Aim of the task:
Below are the records. Retype exactly the lines between the lines holding "This is the" and "16, 4: 997985989302510890999902956001590829923060090592920990", inclusive.

Listed entries:
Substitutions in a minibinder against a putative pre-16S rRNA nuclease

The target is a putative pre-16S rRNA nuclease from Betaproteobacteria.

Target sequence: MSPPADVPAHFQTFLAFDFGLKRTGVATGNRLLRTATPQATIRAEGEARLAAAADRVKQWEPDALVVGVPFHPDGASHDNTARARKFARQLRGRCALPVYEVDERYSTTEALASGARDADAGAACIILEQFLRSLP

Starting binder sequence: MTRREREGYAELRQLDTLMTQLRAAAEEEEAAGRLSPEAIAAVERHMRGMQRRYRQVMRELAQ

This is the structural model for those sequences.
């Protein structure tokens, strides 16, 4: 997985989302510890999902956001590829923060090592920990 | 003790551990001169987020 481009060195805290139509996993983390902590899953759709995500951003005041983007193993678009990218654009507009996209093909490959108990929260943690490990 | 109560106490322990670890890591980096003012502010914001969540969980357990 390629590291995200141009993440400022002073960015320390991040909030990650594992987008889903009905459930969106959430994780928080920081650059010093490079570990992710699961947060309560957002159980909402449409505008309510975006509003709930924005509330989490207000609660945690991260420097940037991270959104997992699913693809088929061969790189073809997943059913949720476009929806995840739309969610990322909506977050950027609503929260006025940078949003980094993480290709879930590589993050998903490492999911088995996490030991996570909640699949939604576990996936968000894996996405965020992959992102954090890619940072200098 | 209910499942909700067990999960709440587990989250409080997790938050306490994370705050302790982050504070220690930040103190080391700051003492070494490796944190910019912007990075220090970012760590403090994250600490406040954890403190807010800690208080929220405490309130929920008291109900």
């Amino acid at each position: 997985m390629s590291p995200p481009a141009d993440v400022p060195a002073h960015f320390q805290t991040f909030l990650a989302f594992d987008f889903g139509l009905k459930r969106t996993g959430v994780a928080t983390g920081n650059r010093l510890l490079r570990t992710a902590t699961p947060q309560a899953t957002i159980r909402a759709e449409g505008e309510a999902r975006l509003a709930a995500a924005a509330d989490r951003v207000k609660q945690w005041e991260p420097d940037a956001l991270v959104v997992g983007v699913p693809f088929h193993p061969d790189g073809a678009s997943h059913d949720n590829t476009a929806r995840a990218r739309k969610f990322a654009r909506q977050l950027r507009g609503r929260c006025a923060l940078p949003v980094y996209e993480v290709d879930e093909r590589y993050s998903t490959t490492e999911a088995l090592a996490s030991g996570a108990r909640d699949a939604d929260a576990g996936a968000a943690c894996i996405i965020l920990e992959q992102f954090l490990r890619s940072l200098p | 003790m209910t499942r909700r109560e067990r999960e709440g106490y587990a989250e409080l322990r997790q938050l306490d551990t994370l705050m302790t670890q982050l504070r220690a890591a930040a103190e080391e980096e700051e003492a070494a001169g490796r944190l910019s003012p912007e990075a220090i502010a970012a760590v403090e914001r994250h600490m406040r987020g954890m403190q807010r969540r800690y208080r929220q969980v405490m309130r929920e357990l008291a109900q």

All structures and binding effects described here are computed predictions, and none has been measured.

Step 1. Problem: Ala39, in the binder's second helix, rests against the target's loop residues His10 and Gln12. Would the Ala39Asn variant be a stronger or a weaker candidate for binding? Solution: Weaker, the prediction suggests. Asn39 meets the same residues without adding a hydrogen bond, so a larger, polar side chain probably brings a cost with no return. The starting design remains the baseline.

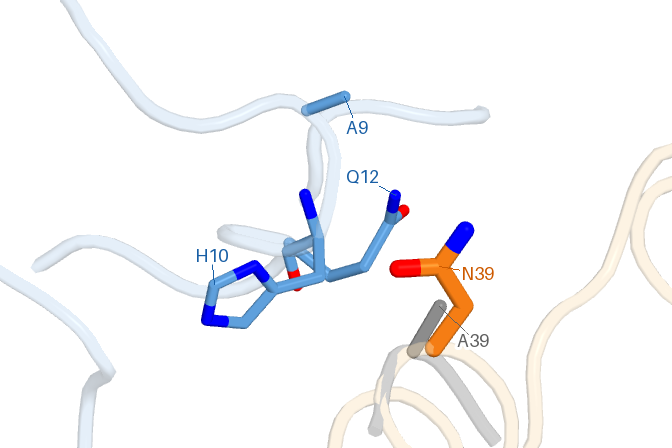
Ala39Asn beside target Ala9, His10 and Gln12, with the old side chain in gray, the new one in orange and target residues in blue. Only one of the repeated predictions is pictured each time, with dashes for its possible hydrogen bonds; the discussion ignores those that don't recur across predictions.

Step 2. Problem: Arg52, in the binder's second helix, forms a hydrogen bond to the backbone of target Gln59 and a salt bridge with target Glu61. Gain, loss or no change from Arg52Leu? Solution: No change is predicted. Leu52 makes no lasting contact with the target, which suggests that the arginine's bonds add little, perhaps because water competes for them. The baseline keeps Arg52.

---

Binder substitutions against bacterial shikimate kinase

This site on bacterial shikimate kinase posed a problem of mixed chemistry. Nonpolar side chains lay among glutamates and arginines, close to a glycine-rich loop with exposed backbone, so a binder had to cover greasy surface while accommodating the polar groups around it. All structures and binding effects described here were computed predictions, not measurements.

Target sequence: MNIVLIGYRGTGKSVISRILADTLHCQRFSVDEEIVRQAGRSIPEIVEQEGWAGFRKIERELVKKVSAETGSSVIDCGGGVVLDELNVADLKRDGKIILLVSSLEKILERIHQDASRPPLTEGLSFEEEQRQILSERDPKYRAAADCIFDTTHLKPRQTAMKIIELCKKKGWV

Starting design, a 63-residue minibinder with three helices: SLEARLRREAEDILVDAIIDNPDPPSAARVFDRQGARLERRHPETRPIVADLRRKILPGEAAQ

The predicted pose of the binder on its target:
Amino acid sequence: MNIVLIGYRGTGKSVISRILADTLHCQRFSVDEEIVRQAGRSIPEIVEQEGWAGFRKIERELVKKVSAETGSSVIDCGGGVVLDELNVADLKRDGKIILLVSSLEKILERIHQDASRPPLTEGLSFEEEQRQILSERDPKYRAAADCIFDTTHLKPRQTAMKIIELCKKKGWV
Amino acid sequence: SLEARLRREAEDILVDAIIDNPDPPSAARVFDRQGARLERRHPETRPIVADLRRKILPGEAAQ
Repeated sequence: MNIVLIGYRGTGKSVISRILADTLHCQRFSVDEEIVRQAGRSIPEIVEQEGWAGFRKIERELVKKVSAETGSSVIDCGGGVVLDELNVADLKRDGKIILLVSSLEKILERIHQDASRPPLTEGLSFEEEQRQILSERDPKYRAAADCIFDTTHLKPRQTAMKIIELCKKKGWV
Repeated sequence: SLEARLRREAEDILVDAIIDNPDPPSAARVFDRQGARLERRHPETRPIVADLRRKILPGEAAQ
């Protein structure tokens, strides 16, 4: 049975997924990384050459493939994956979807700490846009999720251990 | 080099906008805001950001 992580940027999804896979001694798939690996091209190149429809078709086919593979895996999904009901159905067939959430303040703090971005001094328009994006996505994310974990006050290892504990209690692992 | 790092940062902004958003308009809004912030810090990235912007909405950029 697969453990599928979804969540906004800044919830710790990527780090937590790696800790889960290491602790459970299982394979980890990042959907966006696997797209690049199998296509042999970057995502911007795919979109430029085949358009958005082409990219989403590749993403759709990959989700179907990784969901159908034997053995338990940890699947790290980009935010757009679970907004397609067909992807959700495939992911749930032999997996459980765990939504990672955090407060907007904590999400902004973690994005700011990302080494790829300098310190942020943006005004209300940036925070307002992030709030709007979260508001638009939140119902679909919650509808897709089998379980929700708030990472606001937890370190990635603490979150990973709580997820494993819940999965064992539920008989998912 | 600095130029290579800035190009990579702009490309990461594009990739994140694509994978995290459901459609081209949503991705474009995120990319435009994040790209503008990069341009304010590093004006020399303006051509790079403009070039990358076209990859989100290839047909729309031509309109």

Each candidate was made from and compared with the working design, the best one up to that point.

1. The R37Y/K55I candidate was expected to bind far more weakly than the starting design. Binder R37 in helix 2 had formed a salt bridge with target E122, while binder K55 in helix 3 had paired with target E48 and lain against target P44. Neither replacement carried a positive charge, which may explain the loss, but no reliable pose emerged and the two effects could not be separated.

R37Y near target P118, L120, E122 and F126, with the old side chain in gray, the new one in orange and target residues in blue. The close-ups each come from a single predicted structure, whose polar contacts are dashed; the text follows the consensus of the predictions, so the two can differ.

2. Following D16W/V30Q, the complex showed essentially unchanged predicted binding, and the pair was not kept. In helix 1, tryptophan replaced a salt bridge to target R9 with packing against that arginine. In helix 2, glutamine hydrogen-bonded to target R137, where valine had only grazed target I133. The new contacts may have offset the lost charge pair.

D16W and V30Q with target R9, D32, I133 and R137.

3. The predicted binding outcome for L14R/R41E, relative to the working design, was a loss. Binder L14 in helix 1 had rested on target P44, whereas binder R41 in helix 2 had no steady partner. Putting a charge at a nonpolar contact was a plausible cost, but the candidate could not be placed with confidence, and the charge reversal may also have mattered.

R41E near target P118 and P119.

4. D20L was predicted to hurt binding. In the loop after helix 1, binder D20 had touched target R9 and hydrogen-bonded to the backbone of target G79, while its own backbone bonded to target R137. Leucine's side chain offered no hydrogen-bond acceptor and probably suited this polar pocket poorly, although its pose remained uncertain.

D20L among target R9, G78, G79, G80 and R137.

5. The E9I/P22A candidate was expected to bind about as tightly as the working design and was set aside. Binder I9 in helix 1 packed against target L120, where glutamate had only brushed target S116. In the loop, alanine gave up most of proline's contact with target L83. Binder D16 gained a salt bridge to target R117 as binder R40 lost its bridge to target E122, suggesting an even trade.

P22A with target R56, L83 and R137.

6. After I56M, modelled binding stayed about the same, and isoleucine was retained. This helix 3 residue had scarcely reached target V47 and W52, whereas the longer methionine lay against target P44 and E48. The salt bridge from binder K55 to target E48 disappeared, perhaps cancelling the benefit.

Solution to this exercise:
This is the structural model for those sequences.
């Protein structure tokens, strides 16, 4: 997985989302510890999902956001590829923060090592920990 | 003790551990001169987020 481009060195805290139509996993983390902590899953759709995500951003005041983007193993678009990218654009507009996209093909490959108990929260943690490990 | 109560106490322990670890890591980096003012502010914001969540969980357990 390629590291995200141009993440400022002073960015320390991040909030990650594992987008889903009905459930969106959430994780928080920081650059010093490079570990992710699961947060309560957002159980909402449409505008309510975006509003709930924005509330989490207000609660945690991260420097940037991270959104997992699913693809088929061969790189073809997943059913949720476009929806995840739309969610990322909506977050950027609503929260006025940078949003980094993480290709879930590589993050998903490492999911088995996490030991996570909640699949939604576990996936968000894996996405965020992959992102954090890619940072200098 | 209910499942909700067990999960709440587990989250409080997790938050306490994370705050302790982050504070220690930040103190080391700051003492070494490796944190910019912007990075220090970012760590403090994250600490406040954890403190807010800690208080929220405490309130929920008291109900």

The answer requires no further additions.